Puerto Rican sheriff fills gaps in 'Missing'

Parents get a chill each time a child kidnapping case hits the news, such as the recent Missouri case where a boy was taken from his bus stop and found four days later in a man's apartment with another boy who had been missing for more than four years.

Reading Missing In Precinct Puerto Rico won't calm those fears, though the action is set in the early 1980s and takes place on that far-off tropical island. In this October release, the fourth in a detective series by Steven Torres, Sheriff Luis Gonzalo takes on a rash of child kidnappings.

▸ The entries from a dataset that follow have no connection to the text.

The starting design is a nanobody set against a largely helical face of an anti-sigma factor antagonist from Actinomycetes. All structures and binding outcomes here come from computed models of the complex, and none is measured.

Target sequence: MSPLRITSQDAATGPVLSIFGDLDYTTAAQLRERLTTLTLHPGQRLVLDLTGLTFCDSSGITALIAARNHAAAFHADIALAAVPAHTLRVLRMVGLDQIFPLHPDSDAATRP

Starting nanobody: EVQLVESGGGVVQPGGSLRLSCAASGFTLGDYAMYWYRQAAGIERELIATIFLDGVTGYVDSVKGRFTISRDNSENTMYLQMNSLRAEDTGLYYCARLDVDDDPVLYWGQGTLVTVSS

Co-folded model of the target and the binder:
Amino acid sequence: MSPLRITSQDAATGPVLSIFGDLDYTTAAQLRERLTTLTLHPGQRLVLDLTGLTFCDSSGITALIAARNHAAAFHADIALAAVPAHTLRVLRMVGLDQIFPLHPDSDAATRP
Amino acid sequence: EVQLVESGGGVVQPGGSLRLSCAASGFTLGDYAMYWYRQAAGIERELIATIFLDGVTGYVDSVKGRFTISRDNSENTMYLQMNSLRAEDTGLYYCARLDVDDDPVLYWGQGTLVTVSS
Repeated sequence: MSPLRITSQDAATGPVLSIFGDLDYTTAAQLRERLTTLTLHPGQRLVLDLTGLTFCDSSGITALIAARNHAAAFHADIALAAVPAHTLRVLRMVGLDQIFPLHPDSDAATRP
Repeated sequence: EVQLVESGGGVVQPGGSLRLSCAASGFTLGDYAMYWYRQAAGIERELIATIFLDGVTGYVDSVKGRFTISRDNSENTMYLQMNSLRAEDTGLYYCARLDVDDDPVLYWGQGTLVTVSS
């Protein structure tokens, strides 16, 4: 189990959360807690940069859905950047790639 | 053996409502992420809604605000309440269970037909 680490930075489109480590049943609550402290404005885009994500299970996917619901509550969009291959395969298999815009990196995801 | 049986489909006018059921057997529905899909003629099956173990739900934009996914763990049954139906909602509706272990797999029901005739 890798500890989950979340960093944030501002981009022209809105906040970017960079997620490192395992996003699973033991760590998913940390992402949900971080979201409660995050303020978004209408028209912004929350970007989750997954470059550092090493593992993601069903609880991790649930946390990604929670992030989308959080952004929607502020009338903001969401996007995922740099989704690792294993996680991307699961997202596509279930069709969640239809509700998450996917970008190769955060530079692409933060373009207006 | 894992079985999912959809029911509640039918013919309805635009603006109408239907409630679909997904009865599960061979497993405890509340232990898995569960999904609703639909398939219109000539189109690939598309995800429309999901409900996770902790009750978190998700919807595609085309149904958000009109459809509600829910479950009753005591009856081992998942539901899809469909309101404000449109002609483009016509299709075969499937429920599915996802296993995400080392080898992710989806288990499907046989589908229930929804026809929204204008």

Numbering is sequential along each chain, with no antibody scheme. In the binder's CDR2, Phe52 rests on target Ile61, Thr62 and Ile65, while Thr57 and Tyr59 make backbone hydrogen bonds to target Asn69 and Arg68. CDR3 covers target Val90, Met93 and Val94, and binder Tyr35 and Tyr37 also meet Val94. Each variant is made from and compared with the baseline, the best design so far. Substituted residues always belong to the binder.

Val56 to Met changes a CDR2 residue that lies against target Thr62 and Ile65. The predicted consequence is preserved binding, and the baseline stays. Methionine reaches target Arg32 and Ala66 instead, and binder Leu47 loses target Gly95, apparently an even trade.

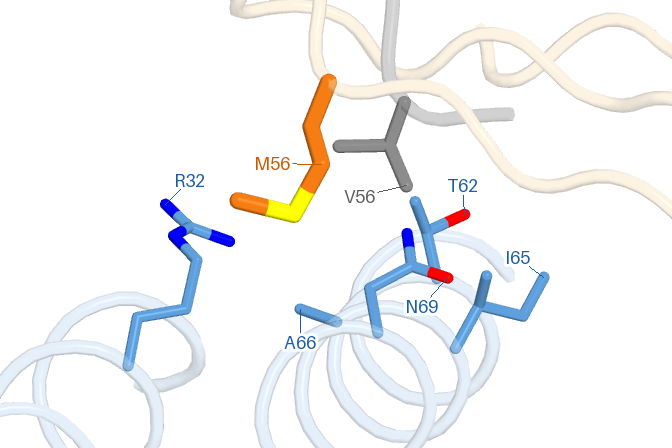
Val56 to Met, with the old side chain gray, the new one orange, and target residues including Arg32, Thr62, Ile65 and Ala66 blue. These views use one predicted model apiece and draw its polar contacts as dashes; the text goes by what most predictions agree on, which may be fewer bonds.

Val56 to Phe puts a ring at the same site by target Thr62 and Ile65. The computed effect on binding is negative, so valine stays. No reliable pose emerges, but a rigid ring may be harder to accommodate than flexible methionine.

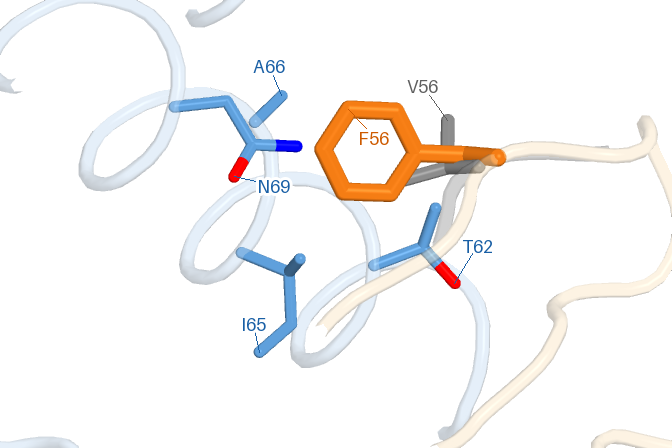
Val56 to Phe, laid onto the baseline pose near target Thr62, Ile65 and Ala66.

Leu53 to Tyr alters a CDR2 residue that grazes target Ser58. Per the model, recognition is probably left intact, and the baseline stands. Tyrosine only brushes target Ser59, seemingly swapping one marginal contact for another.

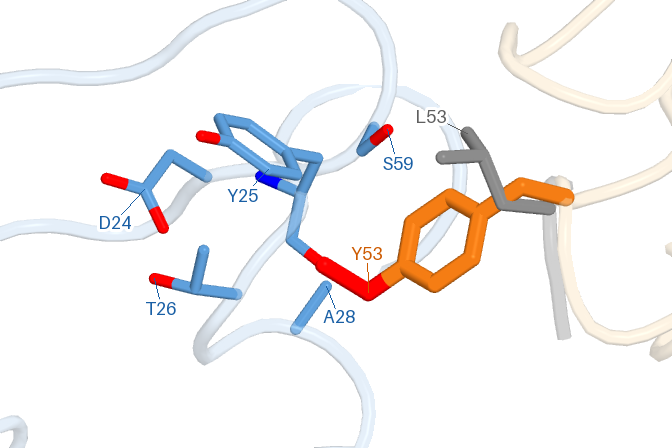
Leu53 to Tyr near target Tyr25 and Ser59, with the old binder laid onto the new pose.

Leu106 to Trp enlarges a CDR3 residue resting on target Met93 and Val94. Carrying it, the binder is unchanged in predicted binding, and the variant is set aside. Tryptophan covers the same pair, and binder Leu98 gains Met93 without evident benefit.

The storyline is grim, but not overly explicit and, as before, Gonzalo, the longtime sheriff of tiny Angustias, grounds the story. His deliberate police work eschews brute force (as Torres reminds us – "Luis Gonzalo thought of himself primarily as a thinking man."). Far from the stereotypical hard-boiled detective, he blesses his goddaughter at her quinceañera, watches over his town with a real feeling of responsibility and often confides in and relies on his wife, Mari.

Familiar characters from Torres' Precinct Puerto Rico series return in this fourth installment, including deputies Hector Pareda, a young risk-taker and the seasoned retirement-age Emilio Collazo. But, as in most small towns, it's the crazy mix of Angustias residents who spice up the story.

New York writer Torres lived briefly with his parents in a small Puerto Rican town when he was a boy and uses it as inspiration for the fictional but evocative town of Angustias.